» PROBLEM DESCRIPTION
Sort through the entries below and pull out lines containing the word "against".

====== RECORDS ======

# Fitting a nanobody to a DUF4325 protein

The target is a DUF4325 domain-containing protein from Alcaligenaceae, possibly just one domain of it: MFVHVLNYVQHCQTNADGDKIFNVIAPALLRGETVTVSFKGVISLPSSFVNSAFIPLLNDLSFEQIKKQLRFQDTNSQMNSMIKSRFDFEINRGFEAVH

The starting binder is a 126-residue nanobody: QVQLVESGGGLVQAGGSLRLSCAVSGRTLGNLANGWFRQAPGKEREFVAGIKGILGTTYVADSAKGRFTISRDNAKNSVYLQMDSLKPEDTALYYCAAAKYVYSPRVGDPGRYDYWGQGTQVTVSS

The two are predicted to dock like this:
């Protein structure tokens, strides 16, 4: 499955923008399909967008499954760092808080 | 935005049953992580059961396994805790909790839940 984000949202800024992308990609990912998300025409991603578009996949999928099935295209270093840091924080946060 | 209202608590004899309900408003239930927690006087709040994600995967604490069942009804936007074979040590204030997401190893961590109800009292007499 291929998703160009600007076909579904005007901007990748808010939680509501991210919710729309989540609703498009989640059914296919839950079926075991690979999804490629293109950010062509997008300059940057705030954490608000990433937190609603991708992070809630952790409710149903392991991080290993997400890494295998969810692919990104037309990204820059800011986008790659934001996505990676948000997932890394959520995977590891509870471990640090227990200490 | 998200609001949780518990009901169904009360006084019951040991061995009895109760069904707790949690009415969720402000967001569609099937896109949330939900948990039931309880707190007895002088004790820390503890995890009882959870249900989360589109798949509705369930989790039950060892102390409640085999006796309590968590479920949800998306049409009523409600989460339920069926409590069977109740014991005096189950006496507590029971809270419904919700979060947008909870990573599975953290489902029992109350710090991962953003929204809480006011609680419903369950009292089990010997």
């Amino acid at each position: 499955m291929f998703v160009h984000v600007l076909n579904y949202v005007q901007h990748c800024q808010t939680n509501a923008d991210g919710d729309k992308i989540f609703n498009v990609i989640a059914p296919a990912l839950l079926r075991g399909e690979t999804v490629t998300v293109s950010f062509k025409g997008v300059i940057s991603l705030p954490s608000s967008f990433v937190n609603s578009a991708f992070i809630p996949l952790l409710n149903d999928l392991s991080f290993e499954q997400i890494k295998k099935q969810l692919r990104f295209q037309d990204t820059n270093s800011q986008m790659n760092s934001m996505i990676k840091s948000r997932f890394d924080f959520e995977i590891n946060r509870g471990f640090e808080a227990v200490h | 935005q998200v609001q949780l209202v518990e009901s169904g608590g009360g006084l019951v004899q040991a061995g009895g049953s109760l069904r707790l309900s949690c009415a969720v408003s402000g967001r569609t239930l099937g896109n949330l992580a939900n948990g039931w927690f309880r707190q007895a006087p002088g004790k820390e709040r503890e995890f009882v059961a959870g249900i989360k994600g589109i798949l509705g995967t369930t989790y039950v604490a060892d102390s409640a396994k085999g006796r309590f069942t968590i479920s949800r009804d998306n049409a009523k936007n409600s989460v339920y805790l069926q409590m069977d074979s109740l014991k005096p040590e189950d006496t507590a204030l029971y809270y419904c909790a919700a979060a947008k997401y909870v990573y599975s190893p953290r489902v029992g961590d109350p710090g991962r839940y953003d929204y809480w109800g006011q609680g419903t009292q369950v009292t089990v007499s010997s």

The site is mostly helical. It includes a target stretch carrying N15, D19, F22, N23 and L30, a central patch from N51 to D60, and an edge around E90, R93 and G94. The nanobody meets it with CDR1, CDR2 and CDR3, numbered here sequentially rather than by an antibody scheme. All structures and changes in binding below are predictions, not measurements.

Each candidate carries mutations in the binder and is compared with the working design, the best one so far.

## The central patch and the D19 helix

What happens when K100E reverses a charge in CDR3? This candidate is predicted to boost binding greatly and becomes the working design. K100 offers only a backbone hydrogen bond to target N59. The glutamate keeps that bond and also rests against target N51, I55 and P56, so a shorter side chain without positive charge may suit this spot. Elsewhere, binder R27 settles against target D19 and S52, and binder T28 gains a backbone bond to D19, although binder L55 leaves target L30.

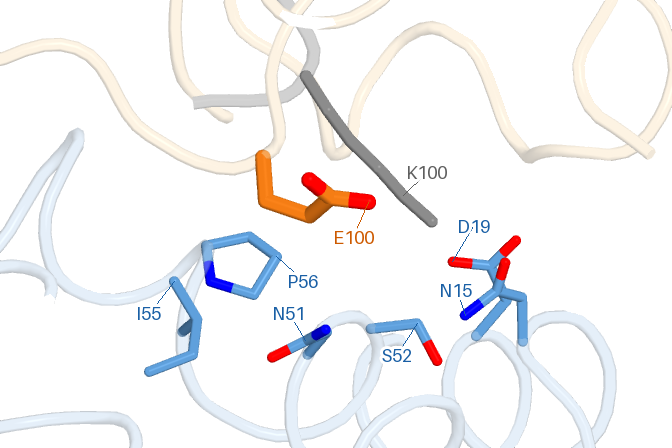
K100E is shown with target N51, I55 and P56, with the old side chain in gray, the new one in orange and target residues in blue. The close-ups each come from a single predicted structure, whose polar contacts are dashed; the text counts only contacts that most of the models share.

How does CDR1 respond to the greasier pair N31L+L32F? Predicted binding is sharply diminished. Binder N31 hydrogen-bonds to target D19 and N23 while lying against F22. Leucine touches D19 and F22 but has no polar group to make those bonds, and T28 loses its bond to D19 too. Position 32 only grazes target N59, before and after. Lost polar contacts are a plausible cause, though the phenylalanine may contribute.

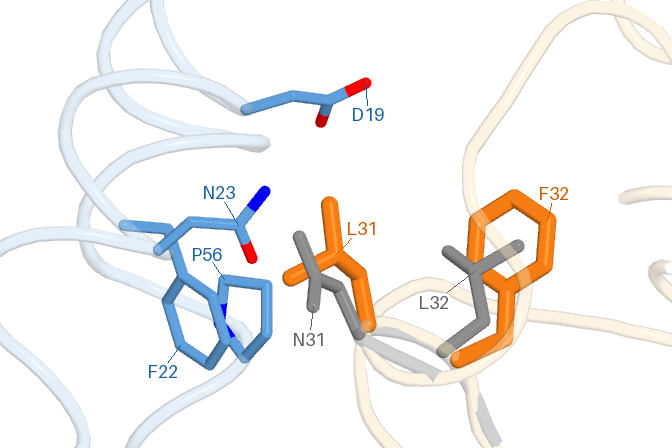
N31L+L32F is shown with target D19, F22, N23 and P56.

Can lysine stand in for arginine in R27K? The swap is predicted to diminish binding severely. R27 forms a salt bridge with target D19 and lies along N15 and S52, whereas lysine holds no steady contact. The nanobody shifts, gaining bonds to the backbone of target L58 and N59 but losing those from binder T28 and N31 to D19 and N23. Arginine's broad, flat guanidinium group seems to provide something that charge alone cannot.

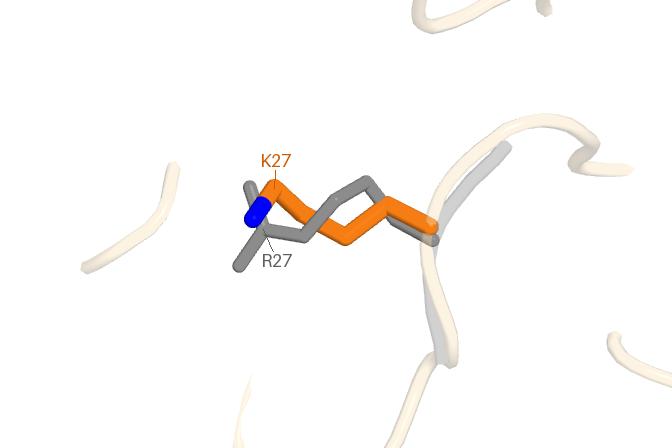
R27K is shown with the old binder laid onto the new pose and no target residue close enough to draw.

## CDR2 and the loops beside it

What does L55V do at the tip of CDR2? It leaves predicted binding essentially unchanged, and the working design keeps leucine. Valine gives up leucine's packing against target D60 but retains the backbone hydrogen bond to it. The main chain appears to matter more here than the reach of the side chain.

======

» YOUR RESPONSE
What happens when K100E reverses a charge in CDR3? This candidate is predicted to boost binding greatly and becomes the working design. K100 offers only a backbone hydrogen bond to target N59. The glutamate keeps that bond and also rests against target N51, I55 and P56, so a shorter side chain without positive charge may suit this spot. Elsewhere, binder R27 settles against target D19 and S52, and binder T28 gains a backbone bond to D19, although binder L55 leaves target L30.
How does CDR1 respond to the greasier pair N31L+L32F? Predicted binding is sharply diminished. Binder N31 hydrogen-bonds to target D19 and N23 while lying against F22. Leucine touches D19 and F22 but has no polar group to make those bonds, and T28 loses its bond to D19 too. Position 32 only grazes target N59, before and after. Lost polar contacts are a plausible cause, though the phenylalanine may contribute.
What does L55V do at the tip of CDR2? It leaves predicted binding essentially unchanged, and the working design keeps leucine. Valine gives up leucine's packing against target D60 but retains the backbone hydrogen bond to it. The main chain appears to matter more here than the reach of the side chain.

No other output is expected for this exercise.